■ **Your task**
Where the data below begins, start retyping exactly, and end on the line with "## Trial 2: F20Y", which is included; no picture goes in.

Records contained in a dataset
....................

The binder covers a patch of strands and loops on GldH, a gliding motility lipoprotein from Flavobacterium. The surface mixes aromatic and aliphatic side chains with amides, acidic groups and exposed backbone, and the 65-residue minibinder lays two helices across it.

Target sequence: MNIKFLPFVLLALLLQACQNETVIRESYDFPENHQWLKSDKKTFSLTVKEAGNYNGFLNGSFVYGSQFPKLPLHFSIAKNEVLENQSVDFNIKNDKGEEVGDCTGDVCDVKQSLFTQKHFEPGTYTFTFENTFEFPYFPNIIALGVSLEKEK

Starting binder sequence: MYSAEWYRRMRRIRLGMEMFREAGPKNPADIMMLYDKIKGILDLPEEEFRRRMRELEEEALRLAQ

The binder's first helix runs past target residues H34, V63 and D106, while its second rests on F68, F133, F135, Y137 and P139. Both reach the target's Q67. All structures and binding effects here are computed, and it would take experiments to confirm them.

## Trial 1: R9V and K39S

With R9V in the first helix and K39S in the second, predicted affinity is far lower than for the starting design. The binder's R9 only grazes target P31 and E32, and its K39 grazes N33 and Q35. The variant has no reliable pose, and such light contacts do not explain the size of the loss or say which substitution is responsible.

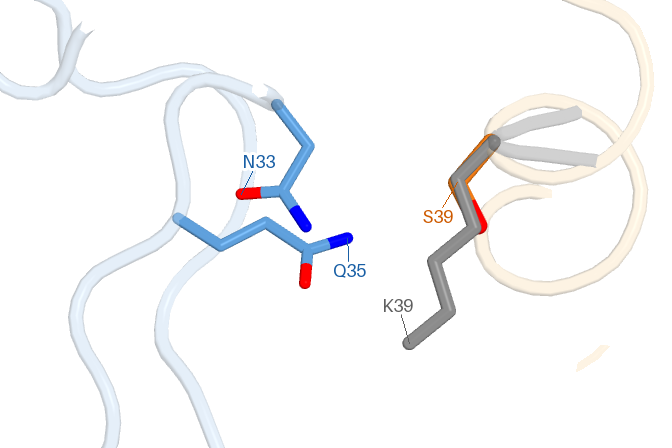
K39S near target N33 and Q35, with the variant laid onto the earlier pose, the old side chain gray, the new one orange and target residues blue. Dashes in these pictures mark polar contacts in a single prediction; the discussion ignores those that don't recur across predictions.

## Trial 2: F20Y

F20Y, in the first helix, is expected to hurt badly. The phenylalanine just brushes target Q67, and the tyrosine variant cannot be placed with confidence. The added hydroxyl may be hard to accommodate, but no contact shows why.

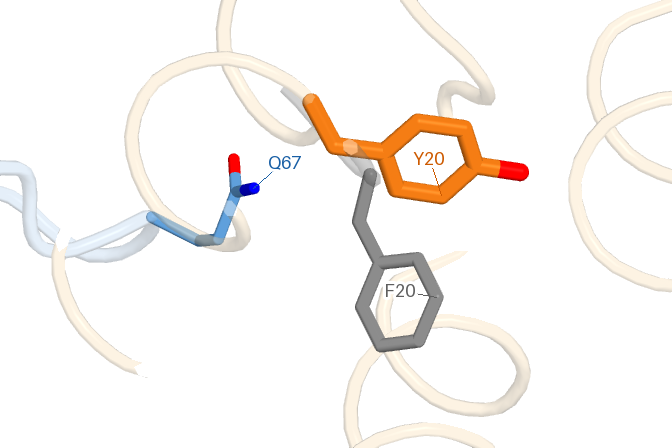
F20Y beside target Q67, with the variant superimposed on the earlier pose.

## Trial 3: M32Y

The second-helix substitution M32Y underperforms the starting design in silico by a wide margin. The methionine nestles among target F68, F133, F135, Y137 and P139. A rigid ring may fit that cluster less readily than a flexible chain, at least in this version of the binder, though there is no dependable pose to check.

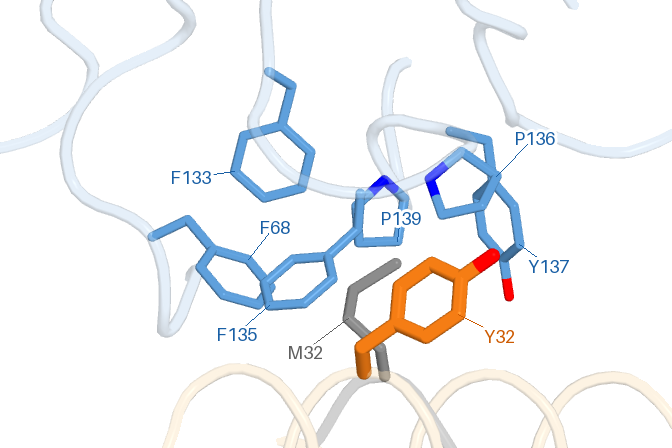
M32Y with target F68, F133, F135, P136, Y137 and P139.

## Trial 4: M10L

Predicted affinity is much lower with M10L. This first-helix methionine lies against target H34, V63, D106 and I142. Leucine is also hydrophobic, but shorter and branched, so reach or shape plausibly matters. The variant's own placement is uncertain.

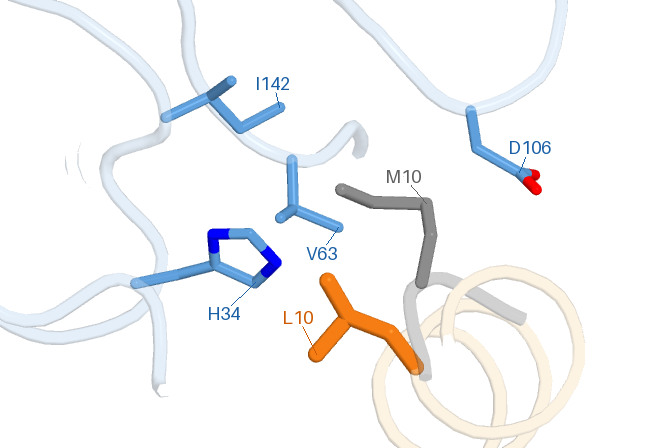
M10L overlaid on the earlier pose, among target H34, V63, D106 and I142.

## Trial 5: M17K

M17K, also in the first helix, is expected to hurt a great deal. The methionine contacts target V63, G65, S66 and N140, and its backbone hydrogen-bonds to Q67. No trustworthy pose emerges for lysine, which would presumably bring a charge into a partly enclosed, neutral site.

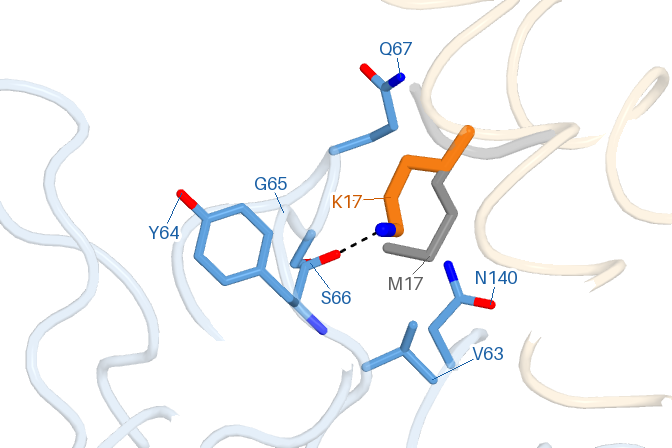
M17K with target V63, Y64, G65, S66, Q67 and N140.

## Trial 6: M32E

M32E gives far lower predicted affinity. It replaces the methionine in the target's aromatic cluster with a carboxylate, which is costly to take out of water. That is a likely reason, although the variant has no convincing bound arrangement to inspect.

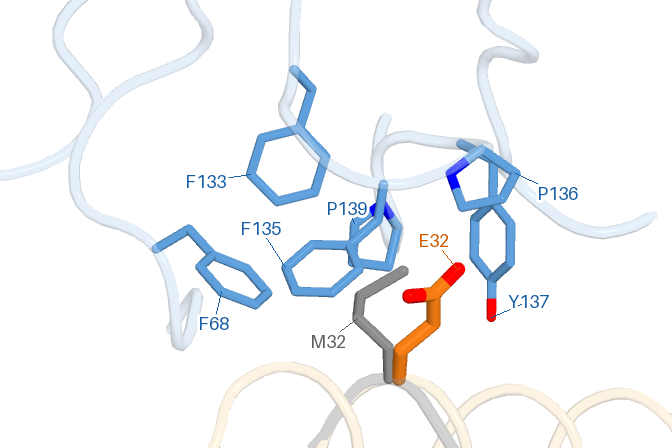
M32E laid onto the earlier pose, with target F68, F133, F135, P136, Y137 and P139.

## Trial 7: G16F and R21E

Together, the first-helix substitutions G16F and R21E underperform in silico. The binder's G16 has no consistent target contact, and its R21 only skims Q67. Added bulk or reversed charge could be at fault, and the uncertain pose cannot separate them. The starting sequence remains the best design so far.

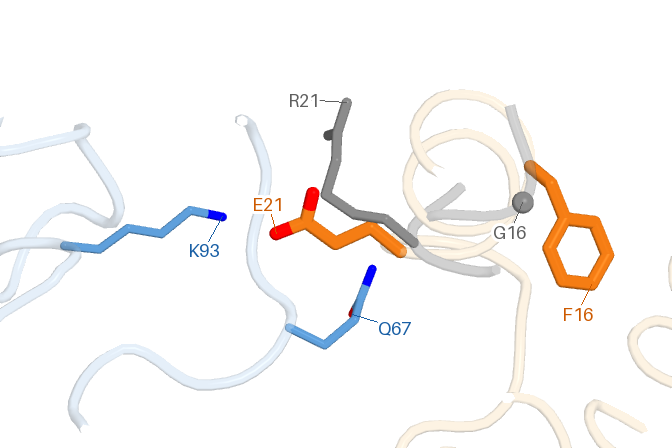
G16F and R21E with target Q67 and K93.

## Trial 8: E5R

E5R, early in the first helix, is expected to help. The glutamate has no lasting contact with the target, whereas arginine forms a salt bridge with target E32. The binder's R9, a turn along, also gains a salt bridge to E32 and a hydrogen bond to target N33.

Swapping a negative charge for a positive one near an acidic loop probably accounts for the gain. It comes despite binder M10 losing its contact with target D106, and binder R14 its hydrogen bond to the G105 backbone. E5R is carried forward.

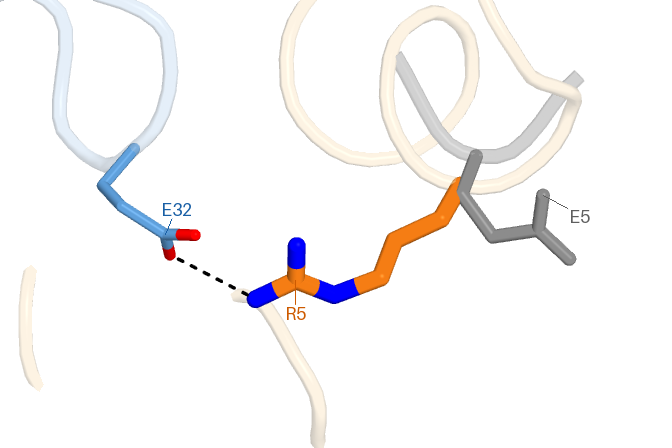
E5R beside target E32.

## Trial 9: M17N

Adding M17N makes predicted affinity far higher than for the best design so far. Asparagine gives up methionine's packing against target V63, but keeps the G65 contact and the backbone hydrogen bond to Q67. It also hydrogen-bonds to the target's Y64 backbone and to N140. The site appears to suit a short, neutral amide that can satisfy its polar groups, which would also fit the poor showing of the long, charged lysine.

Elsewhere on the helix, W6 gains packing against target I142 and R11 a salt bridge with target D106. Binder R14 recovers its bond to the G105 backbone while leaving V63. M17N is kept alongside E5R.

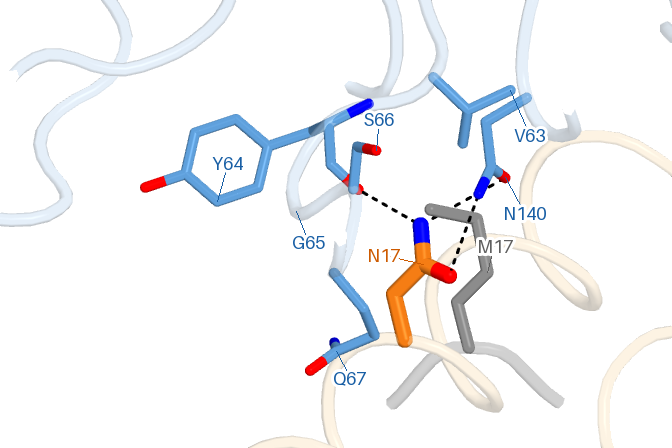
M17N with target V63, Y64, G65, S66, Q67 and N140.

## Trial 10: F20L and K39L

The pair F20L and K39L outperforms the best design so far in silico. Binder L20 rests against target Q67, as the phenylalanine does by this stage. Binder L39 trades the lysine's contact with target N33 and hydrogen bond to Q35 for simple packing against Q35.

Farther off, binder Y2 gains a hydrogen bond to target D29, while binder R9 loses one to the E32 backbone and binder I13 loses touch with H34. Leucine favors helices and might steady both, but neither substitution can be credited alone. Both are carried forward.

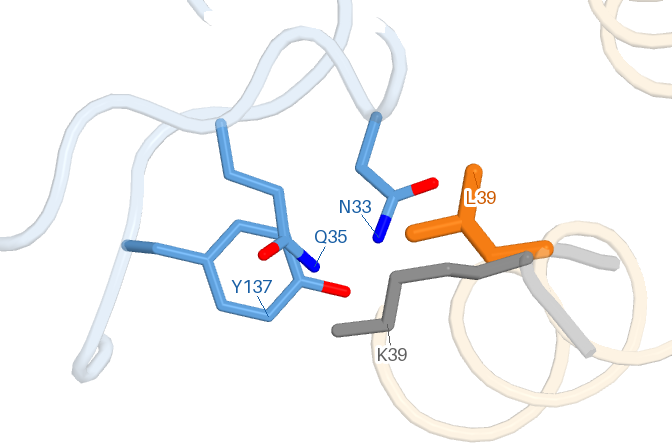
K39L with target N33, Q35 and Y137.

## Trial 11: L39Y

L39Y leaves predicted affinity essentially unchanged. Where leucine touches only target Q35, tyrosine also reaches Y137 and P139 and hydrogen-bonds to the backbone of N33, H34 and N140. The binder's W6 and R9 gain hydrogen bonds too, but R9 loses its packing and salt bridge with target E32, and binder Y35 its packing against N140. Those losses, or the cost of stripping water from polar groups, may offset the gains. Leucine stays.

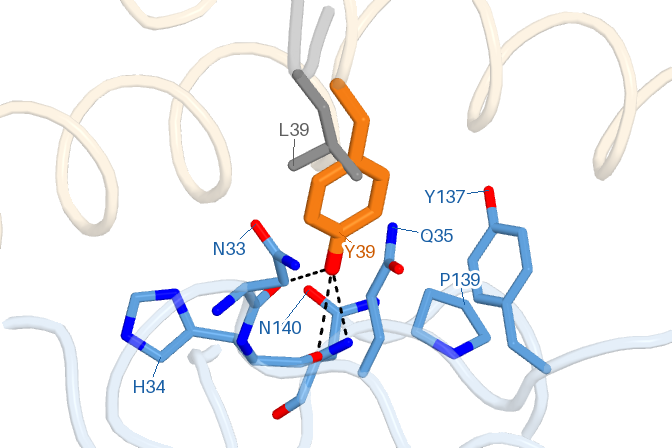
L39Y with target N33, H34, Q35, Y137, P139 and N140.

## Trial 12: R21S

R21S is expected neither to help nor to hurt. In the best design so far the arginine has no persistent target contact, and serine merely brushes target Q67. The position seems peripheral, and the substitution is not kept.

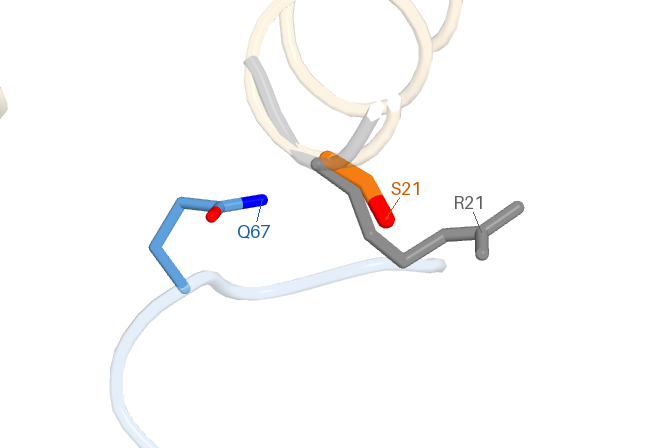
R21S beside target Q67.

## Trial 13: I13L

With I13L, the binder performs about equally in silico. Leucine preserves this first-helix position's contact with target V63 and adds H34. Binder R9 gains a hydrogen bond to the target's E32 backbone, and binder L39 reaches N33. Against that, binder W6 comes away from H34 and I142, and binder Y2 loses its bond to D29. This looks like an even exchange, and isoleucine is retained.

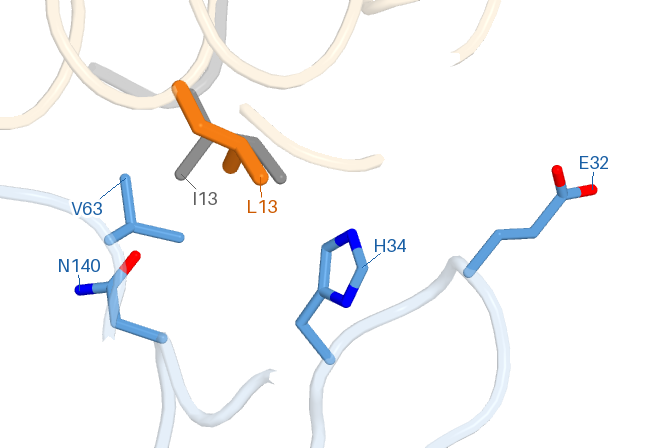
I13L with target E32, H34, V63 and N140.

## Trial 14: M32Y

....................

■ **Response**
The binder covers a patch of strands and loops on GldH, a gliding motility lipoprotein from Flavobacterium. The surface mixes aromatic and aliphatic side chains with amides, acidic groups and exposed backbone, and the 65-residue minibinder lays two helices across it.

Target sequence: MNIKFLPFVLLALLLQACQNETVIRESYDFPENHQWLKSDKKTFSLTVKEAGNYNGFLNGSFVYGSQFPKLPLHFSIAKNEVLENQSVDFNIKNDKGEEVGDCTGDVCDVKQSLFTQKHFEPGTYTFTFENTFEFPYFPNIIALGVSLEKEK

Starting binder sequence: MYSAEWYRRMRRIRLGMEMFREAGPKNPADIMMLYDKIKGILDLPEEEFRRRMRELEEEALRLAQ

The binder's first helix runs past target residues H34, V63 and D106, while its second rests on F68, F133, F135, Y137 and P139. Both reach the target's Q67. All structures and binding effects here are computed, and it would take experiments to confirm them.

## Trial 1: R9V and K39S

With R9V in the first helix and K39S in the second, predicted affinity is far lower than for the starting design. The binder's R9 only grazes target P31 and E32, and its K39 grazes N33 and Q35. The variant has no reliable pose, and such light contacts do not explain the size of the loss or say which substitution is responsible.

K39S near target N33 and Q35, with the variant laid onto the earlier pose, the old side chain gray, the new one orange and target residues blue. Dashes in these pictures mark polar contacts in a single prediction; the discussion ignores those that don't recur across predictions.

## Trial 2: F20Y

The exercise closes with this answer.